For fun I’m enrolled in an online computational finance certificate at UW. In one of my homework problems I wanted to use the following fact about the integral of single variable, even functions: $\int_{-\infty}^{-x} f(s)ds = \int_{x}^{\infty} f(s)ds$

If it’s been a few years since you’ve taken calculus that may not make much sense, but trust me when I tell you that it’s analytically obvious, especially when looking at functions graphically, as this terrible hand drawn image shows: Intuitively, we know the two red areas are the same, so it seems we should be able to interchange the limits as I described above. Indeed, playing around in Mathematica suggests that this is true. However, I could not find a proof or theorem for this online so perhaps it is rarely used.
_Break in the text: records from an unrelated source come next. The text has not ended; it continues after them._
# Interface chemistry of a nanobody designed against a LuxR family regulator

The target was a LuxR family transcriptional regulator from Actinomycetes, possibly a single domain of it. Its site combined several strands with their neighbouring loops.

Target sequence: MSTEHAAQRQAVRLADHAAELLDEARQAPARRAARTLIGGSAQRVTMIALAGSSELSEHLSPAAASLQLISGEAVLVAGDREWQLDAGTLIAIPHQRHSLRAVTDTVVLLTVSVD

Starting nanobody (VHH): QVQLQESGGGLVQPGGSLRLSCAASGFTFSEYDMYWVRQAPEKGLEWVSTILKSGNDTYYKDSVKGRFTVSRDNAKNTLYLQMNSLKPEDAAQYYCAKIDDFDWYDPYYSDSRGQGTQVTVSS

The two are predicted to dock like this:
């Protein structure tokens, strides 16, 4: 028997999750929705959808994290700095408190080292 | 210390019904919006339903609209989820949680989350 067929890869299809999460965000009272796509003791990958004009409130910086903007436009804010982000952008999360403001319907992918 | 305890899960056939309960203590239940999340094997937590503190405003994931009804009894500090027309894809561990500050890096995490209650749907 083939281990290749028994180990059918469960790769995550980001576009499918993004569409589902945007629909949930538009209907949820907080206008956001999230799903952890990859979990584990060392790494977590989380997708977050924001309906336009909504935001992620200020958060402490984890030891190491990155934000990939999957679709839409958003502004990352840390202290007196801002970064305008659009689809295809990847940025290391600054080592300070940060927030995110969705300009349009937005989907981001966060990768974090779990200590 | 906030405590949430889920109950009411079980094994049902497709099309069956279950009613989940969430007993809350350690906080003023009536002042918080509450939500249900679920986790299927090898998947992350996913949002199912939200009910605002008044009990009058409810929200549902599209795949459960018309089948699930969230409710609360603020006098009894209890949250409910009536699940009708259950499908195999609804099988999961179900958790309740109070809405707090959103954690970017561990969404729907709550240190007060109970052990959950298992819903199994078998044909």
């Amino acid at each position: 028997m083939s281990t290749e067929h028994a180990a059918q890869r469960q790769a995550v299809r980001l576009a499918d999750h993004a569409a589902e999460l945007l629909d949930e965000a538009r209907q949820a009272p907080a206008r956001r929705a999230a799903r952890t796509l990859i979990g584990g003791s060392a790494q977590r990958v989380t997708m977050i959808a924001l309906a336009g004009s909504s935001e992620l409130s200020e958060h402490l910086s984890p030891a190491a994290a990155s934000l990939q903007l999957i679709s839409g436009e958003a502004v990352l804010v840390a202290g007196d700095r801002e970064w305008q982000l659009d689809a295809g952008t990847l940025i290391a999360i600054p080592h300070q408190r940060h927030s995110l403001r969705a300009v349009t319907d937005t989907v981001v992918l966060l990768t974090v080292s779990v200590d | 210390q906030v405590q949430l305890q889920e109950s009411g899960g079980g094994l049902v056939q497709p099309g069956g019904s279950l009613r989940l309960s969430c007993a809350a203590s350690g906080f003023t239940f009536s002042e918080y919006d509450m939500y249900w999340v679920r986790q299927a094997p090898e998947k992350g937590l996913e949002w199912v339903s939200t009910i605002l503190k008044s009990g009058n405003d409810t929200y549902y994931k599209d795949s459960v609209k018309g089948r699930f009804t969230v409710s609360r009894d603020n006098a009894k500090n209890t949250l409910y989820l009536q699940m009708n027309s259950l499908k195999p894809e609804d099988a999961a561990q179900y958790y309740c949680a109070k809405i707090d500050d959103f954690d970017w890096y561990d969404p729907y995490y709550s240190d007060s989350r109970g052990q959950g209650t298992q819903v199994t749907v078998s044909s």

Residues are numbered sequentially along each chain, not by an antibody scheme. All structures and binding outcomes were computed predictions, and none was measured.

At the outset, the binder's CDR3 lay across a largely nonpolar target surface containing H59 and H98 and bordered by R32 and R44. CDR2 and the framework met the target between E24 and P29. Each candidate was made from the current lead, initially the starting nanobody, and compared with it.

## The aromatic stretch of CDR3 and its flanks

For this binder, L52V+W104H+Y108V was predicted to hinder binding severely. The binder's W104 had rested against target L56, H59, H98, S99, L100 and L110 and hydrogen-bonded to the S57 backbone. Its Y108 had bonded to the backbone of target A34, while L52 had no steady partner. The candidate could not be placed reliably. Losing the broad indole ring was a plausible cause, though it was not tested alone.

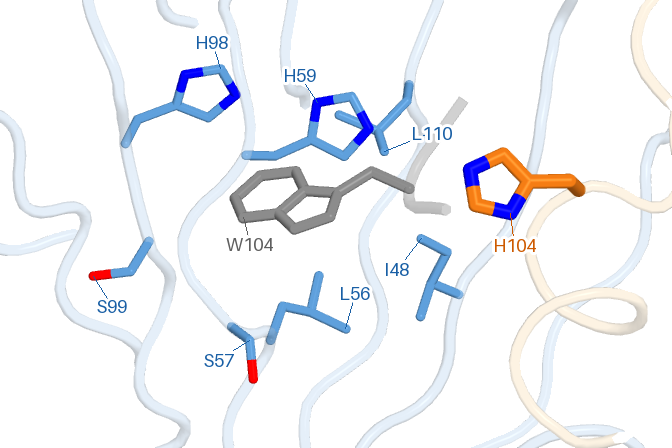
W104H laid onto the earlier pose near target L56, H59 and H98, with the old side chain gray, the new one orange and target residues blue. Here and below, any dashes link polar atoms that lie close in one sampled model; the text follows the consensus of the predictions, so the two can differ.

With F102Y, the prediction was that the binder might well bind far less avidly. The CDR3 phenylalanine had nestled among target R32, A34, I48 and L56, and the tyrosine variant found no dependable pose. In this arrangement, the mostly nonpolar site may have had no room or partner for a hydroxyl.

I decided to prove it myself:

Original equation: $\int_{s=-\infty}^{s=-x} f(s)ds$

Use u-substitution with $-u=s$ and $-du=ds$ : $= \int_{u=\infty}^{u=x} -f(-u)du$

Bring minus sign outside integral: $= -\int_{u=\infty}^{u=x} f(-u)du$

Use the fact that $-\int_{b}^{a} f(x)dx = \int_{a}^{b} f(x)dx$ : $= \int_{u=x}^{u=\infty} f(-u)du$

By assumption $f$ is even so $f(-u)=f(u)$ : $= \int_{u=x}^{u=\infty} f(u)du$

Rewrite improper integral: $= \lim_{t \to \infty} \int_{x}^{t} f(u)du$

By Fundamental Theorem of Calculus: $= \lim_{t \to \infty} [F(t)] - F(x)$

By Fundamental Theorem of Calculus: $= \lim_{t \to \infty} \int_{x}^{t} f(s)ds$ $= \int_{x}^{\infty} f(s)ds$
Which is exactly the result we were trying to obtain.